Budi Santoso Jajaki Pasar Ekspor Afrika Gantikan Kawasan Timur Tengah
Foto: Ilustrasi Budi Santoso Jajaki Pasar Ekspor Afrika Gantikan Kawasan Timur Tengah.

Menteri Perdagangan Budi Santoso mulai melakukan penjajakan pasar ekspor baru di kawasan Afrika dan Asia pada Minggu (3/5/2026) sebagai langkah strategis pemerintah. Upaya ini ditempuh guna menggantikan posisi pasar Timur Tengah yang saat ini tengah menghadapi ketidakpastian akibat konflik geopolitik berkepanjangan.

Langkah diversifikasi pasar tersebut dikonfirmasi langsung oleh Budi Santoso saat ditemui di Kantor Kementerian Perdagangan, Jakarta, dilansir dari Detik Finance. Pemerintah menilai pergeseran fokus ke wilayah Asia dan Afrika sangat diperlukan agar kinerja perdagangan luar negeri Indonesia tetap terjaga di tengah krisis.

"Nah kita mencoba menjajaknya di Afrika kemudian di Asia untuk menggantikan pasar di Timur Tengah" ujar Budi Santoso, Menteri Perdagangan.

Penegasan mengenai kemudahan mencari pasar baru juga disampaikan oleh Mendag guna menepis keraguan publik.
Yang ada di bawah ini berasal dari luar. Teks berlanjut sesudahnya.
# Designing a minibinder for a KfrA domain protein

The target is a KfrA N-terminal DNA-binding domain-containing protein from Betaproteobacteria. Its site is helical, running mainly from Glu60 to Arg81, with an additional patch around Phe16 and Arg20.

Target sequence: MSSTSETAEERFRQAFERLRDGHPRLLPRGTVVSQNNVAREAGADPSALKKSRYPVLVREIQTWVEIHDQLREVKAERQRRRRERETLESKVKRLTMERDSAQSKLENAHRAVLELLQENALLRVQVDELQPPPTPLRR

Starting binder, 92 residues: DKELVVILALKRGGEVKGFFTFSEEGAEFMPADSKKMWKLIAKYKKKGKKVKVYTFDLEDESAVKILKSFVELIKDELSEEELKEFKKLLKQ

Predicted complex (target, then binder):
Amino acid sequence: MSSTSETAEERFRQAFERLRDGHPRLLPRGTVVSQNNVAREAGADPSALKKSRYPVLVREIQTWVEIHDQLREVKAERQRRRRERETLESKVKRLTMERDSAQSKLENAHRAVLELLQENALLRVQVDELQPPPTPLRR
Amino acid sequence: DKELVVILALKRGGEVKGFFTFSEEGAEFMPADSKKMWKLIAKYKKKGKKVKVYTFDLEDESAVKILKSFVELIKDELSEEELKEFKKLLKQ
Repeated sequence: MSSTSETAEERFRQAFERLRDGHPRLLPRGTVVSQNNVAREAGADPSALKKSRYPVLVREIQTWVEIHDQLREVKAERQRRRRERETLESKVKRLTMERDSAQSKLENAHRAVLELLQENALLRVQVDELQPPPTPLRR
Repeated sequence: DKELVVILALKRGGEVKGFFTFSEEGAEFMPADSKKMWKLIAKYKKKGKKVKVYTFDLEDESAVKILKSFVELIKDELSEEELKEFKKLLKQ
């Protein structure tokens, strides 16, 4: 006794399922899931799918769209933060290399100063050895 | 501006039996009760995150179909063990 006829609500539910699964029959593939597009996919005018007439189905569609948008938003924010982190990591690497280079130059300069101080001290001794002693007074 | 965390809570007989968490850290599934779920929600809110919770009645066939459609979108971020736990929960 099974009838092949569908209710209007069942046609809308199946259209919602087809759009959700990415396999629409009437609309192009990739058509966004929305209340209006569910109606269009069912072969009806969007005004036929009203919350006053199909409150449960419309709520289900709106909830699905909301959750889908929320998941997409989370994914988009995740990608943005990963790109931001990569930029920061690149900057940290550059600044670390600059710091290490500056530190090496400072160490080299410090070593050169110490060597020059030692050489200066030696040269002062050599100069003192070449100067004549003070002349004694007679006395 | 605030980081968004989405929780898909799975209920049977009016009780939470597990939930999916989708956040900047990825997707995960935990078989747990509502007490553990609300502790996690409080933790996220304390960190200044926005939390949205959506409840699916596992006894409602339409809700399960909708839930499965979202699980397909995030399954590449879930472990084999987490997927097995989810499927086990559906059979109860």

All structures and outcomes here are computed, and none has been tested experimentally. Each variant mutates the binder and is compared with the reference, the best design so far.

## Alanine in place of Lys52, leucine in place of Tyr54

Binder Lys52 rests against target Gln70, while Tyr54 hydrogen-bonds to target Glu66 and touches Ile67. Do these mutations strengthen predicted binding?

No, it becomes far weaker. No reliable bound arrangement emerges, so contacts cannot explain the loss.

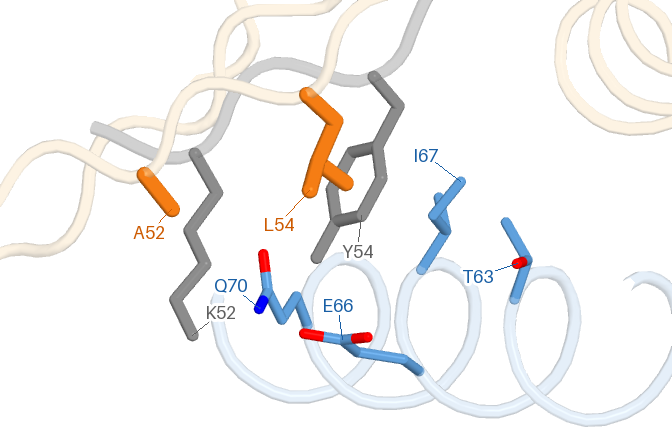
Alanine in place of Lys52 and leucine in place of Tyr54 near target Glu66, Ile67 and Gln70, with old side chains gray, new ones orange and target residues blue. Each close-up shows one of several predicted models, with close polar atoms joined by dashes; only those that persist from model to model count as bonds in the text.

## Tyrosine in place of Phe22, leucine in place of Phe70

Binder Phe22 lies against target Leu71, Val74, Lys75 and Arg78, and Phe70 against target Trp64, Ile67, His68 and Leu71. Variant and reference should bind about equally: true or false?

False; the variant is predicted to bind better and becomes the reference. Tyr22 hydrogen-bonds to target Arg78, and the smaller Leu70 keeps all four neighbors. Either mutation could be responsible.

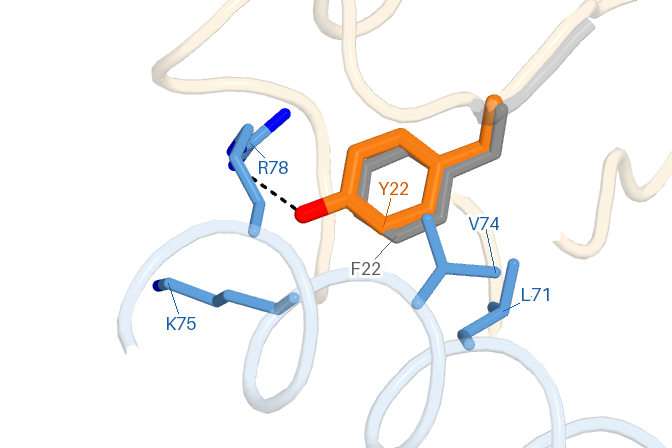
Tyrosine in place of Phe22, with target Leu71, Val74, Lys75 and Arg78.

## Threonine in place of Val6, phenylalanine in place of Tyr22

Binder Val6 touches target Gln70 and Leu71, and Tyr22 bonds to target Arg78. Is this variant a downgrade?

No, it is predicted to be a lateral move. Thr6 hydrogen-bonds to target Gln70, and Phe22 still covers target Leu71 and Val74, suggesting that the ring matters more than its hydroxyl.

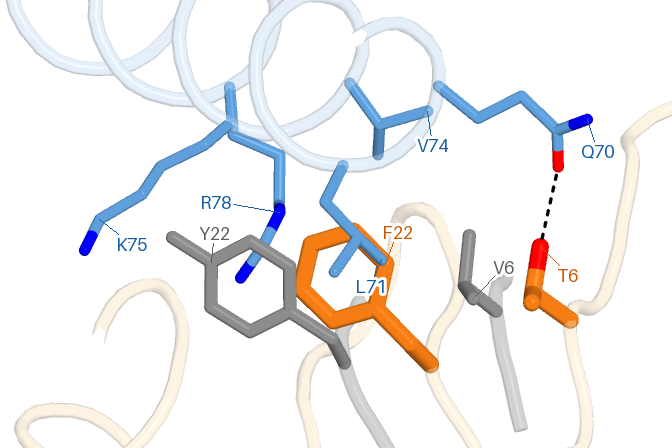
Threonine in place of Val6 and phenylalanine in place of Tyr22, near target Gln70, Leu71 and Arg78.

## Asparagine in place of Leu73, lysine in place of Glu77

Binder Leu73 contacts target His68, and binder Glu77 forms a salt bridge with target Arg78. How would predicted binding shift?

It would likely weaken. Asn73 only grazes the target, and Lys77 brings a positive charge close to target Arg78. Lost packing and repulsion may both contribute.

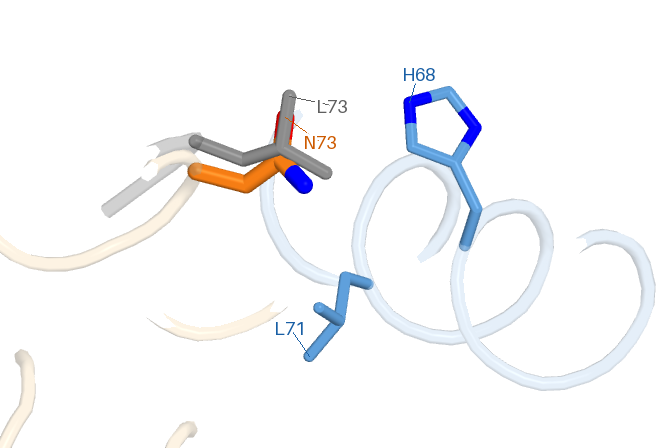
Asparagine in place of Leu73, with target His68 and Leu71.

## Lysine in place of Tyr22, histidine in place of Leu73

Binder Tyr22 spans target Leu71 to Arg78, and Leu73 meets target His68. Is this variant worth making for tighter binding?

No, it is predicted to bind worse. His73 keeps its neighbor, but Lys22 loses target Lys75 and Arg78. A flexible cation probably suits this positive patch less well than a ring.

Ia meyakini bahwa dinamika krisis global justru sering kali menciptakan celah bagi produk-produk Indonesia untuk mengisi kekosongan pasokan di negara-negara tertentu.

"Tetapi pengalaman tahun lalu seperti waktu COVID itu kalau terjadi krisis termasuk krisis geopolitik, itu biasanya pasar-pasar baru terbuka. Karena ada kan negara-negara tentu yang pasokannya berhenti. Nah kita kesempatan masuk" kata Budi Santoso, Menteri Perdagangan.

Meskipun sedang melakukan penjajakan pasar baru, pertumbuhan ekspor nasional pada awal tahun 2026 dilaporkan masih berada pada jalur positif. Berdasarkan data periode Januari hingga Februari 2026, tercatat adanya kenaikan nilai ekspor sebesar 2,19 persen dibandingkan periode sebelumnya.

Kondisi neraca perdagangan dengan wilayah Timur Tengah pun diklaim masih menunjukkan performa yang baik dengan status surplus. Hal ini memberikan optimisme bagi pemerintah bahwa pertumbuhan akan terus berlanjut meski terdapat tekanan keamanan di wilayah tersebut.

"Timur Tengah, itu Januari, Februari kita masih surplus non-migasnya surplus US$ 641 juta. Jadi masih positif yang benar-benar nanti bulan Maret dan seterusnya tetap tumbuh" ujar Budi Santoso, Menteri Perdagangan.